• _Exercise_: Nothing in the copy should be a picture; everything else in the listing is to be restated exactly.
_____
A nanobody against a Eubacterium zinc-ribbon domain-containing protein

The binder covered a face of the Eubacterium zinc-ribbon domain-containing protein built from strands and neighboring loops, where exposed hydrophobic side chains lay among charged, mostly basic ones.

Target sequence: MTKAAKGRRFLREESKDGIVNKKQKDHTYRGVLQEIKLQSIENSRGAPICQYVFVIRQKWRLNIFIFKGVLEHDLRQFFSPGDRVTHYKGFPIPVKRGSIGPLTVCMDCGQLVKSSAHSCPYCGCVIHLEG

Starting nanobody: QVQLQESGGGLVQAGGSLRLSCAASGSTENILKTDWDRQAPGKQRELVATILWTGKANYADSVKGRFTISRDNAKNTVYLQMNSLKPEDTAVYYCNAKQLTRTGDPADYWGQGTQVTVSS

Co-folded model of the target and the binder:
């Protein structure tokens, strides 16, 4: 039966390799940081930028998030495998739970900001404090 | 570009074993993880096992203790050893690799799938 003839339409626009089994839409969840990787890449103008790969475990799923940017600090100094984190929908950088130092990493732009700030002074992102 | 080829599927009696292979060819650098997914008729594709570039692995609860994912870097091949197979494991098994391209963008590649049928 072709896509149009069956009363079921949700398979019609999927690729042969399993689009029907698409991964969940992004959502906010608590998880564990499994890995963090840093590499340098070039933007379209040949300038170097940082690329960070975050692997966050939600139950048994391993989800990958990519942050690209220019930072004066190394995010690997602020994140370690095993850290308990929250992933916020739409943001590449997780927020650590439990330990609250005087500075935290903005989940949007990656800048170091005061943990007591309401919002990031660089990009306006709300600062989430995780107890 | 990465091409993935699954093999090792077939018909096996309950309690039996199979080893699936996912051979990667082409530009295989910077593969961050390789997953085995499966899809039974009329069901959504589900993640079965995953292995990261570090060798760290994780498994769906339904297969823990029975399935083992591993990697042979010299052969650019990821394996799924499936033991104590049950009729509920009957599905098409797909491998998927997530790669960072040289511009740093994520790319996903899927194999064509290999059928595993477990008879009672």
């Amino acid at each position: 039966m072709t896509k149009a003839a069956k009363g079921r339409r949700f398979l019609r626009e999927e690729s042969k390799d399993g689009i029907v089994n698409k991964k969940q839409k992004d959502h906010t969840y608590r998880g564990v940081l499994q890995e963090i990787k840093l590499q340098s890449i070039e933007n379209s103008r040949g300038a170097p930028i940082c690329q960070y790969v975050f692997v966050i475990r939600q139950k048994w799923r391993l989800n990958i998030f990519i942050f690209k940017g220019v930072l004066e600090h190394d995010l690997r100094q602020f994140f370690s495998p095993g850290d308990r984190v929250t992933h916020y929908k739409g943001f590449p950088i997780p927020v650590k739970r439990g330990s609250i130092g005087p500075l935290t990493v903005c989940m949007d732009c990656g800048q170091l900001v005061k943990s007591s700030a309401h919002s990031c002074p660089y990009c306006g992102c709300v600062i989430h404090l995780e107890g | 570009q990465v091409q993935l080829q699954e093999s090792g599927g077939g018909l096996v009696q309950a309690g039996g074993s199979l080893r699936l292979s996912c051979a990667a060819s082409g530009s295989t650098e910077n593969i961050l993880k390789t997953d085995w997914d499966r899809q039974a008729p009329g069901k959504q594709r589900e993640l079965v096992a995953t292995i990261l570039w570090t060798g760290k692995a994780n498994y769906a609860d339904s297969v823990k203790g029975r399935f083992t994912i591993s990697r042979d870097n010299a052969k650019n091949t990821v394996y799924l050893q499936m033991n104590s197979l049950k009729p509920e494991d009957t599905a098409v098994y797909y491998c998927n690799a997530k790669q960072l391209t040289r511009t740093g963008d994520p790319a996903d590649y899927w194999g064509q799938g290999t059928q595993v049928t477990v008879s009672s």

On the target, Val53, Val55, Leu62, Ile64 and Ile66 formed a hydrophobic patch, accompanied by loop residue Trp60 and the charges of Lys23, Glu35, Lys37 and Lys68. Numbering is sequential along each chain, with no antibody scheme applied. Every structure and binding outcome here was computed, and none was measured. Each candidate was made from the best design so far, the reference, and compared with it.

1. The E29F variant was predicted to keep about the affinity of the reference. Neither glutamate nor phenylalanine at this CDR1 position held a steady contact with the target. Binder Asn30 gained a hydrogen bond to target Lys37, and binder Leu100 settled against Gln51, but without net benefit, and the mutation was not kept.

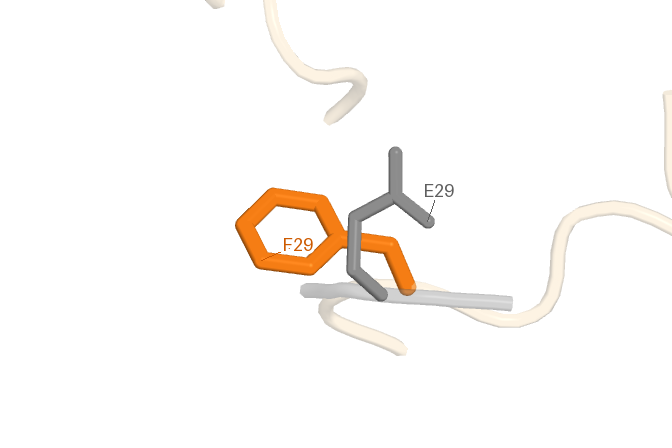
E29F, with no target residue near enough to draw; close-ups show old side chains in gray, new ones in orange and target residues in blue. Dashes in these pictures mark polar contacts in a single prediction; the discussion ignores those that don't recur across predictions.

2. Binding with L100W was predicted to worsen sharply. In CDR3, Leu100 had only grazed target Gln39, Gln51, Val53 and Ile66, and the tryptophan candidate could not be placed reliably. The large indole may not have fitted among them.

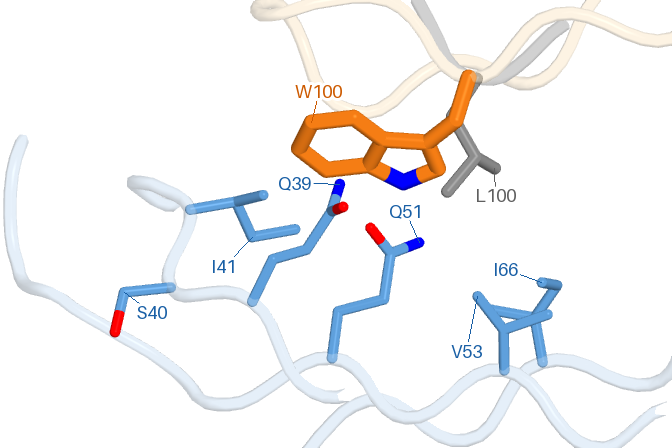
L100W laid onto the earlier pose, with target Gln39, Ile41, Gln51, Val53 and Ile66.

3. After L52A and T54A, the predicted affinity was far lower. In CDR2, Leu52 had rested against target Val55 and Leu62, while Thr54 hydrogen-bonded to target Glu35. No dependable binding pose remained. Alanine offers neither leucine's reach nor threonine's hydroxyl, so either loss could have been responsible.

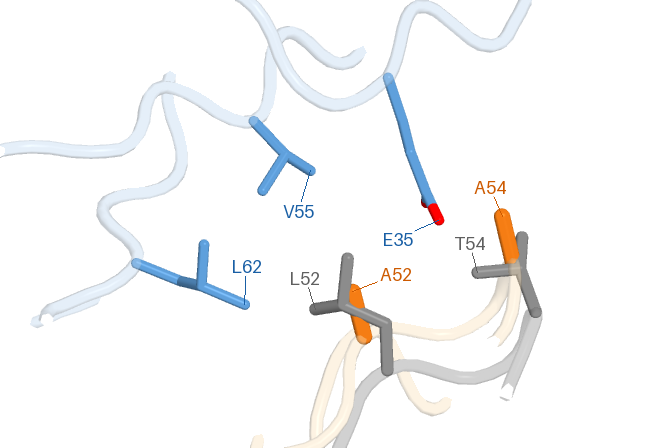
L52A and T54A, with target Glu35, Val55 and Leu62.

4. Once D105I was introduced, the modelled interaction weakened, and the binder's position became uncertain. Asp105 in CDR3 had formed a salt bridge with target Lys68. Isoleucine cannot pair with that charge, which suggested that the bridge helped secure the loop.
_____
• _Answer to the problem_:
A nanobody against a Eubacterium zinc-ribbon domain-containing protein

The binder covered a face of the Eubacterium zinc-ribbon domain-containing protein built from strands and neighboring loops, where exposed hydrophobic side chains lay among charged, mostly basic ones.

Target sequence: MTKAAKGRRFLREESKDGIVNKKQKDHTYRGVLQEIKLQSIENSRGAPICQYVFVIRQKWRLNIFIFKGVLEHDLRQFFSPGDRVTHYKGFPIPVKRGSIGPLTVCMDCGQLVKSSAHSCPYCGCVIHLEG

Starting nanobody: QVQLQESGGGLVQAGGSLRLSCAASGSTENILKTDWDRQAPGKQRELVATILWTGKANYADSVKGRFTISRDNAKNTVYLQMNSLKPEDTAVYYCNAKQLTRTGDPADYWGQGTQVTVSS

Co-folded model of the target and the binder:
């Protein structure tokens, strides 16, 4: 039966390799940081930028998030495998739970900001404090 | 570009074993993880096992203790050893690799799938 003839339409626009089994839409969840990787890449103008790969475990799923940017600090100094984190929908950088130092990493732009700030002074992102 | 080829599927009696292979060819650098997914008729594709570039692995609860994912870097091949197979494991098994391209963008590649049928 072709896509149009069956009363079921949700398979019609999927690729042969399993689009029907698409991964969940992004959502906010608590998880564990499994890995963090840093590499340098070039933007379209040949300038170097940082690329960070975050692997966050939600139950048994391993989800990958990519942050690209220019930072004066190394995010690997602020994140370690095993850290308990929250992933916020739409943001590449997780927020650590439990330990609250005087500075935290903005989940949007990656800048170091005061943990007591309401919002990031660089990009306006709300600062989430995780107890 | 990465091409993935699954093999090792077939018909096996309950309690039996199979080893699936996912051979990667082409530009295989910077593969961050390789997953085995499966899809039974009329069901959504589900993640079965995953292995990261570090060798760290994780498994769906339904297969823990029975399935083992591993990697042979010299052969650019990821394996799924499936033991104590049950009729509920009957599905098409797909491998998927997530790669960072040289511009740093994520790319996903899927194999064509290999059928595993477990008879009672």
């Amino acid at each position: 039966m072709t896509k149009a003839a069956k009363g079921r339409r949700f398979l019609r626009e999927e690729s042969k390799d399993g689009i029907v089994n698409k991964k969940q839409k992004d959502h906010t969840y608590r998880g564990v940081l499994q890995e963090i990787k840093l590499q340098s890449i070039e933007n379209s103008r040949g300038a170097p930028i940082c690329q960070y790969v975050f692997v966050i475990r939600q139950k048994w799923r391993l989800n990958i998030f990519i942050f690209k940017g220019v930072l004066e600090h190394d995010l690997r100094q602020f994140f370690s495998p095993g850290d308990r984190v929250t992933h916020y929908k739409g943001f590449p950088i997780p927020v650590k739970r439990g330990s609250i130092g005087p500075l935290t990493v903005c989940m949007d732009c990656g800048q170091l900001v005061k943990s007591s700030a309401h919002s990031c002074p660089y990009c306006g992102c709300v600062i989430h404090l995780e107890g | 570009q990465v091409q993935l080829q699954e093999s090792g599927g077939g018909l096996v009696q309950a309690g039996g074993s199979l080893r699936l292979s996912c051979a990667a060819s082409g530009s295989t650098e910077n593969i961050l993880k390789t997953d085995w997914d499966r899809q039974a008729p009329g069901k959504q594709r589900e993640l079965v096992a995953t292995i990261l570039w570090t060798g760290k692995a994780n498994y769906a609860d339904s297969v823990k203790g029975r399935f083992t994912i591993s990697r042979d870097n010299a052969k650019n091949t990821v394996y799924l050893q499936m033991n104590s197979l049950k009729p509920e494991d009957t599905a098409v098994y797909y491998c998927n690799a997530k790669q960072l391209t040289r511009t740093g963008d994520p790319a996903d590649y899927w194999g064509q799938g290999t059928q595993v049928t477990v008879s009672s």

On the target, Val53, Val55, Leu62, Ile64 and Ile66 formed a hydrophobic patch, accompanied by loop residue Trp60 and the charges of Lys23, Glu35, Lys37 and Lys68. Numbering is sequential along each chain, with no antibody scheme applied. Every structure and binding outcome here was computed, and none was measured. Each candidate was made from the best design so far, the reference, and compared with it.

1. The E29F variant was predicted to keep about the affinity of the reference. Neither glutamate nor phenylalanine at this CDR1 position held a steady contact with the target. Binder Asn30 gained a hydrogen bond to target Lys37, and binder Leu100 settled against Gln51, but without net benefit, and the mutation was not kept.

E29F, with no target residue near enough to draw; close-ups show old side chains in gray, new ones in orange and target residues in blue. Dashes in these pictures mark polar contacts in a single prediction; the discussion ignores those that don't recur across predictions.

2. Binding with L100W was predicted to worsen sharply. In CDR3, Leu100 had only grazed target Gln39, Gln51, Val53 and Ile66, and the tryptophan candidate could not be placed reliably. The large indole may not have fitted among them.

L100W laid onto the earlier pose, with target Gln39, Ile41, Gln51, Val53 and Ile66.

3. After L52A and T54A, the predicted affinity was far lower. In CDR2, Leu52 had rested against target Val55 and Leu62, while Thr54 hydrogen-bonded to target Glu35. No dependable binding pose remained. Alanine offers neither leucine's reach nor threonine's hydroxyl, so either loss could have been responsible.

L52A and T54A, with target Glu35, Val55 and Leu62.

4. Once D105I was introduced, the modelled interaction weakened, and the binder's position became uncertain. Asp105 in CDR3 had formed a salt bridge with target Lys68. Isoleucine cannot pair with that charge, which suggested that the bridge helped secure the loop.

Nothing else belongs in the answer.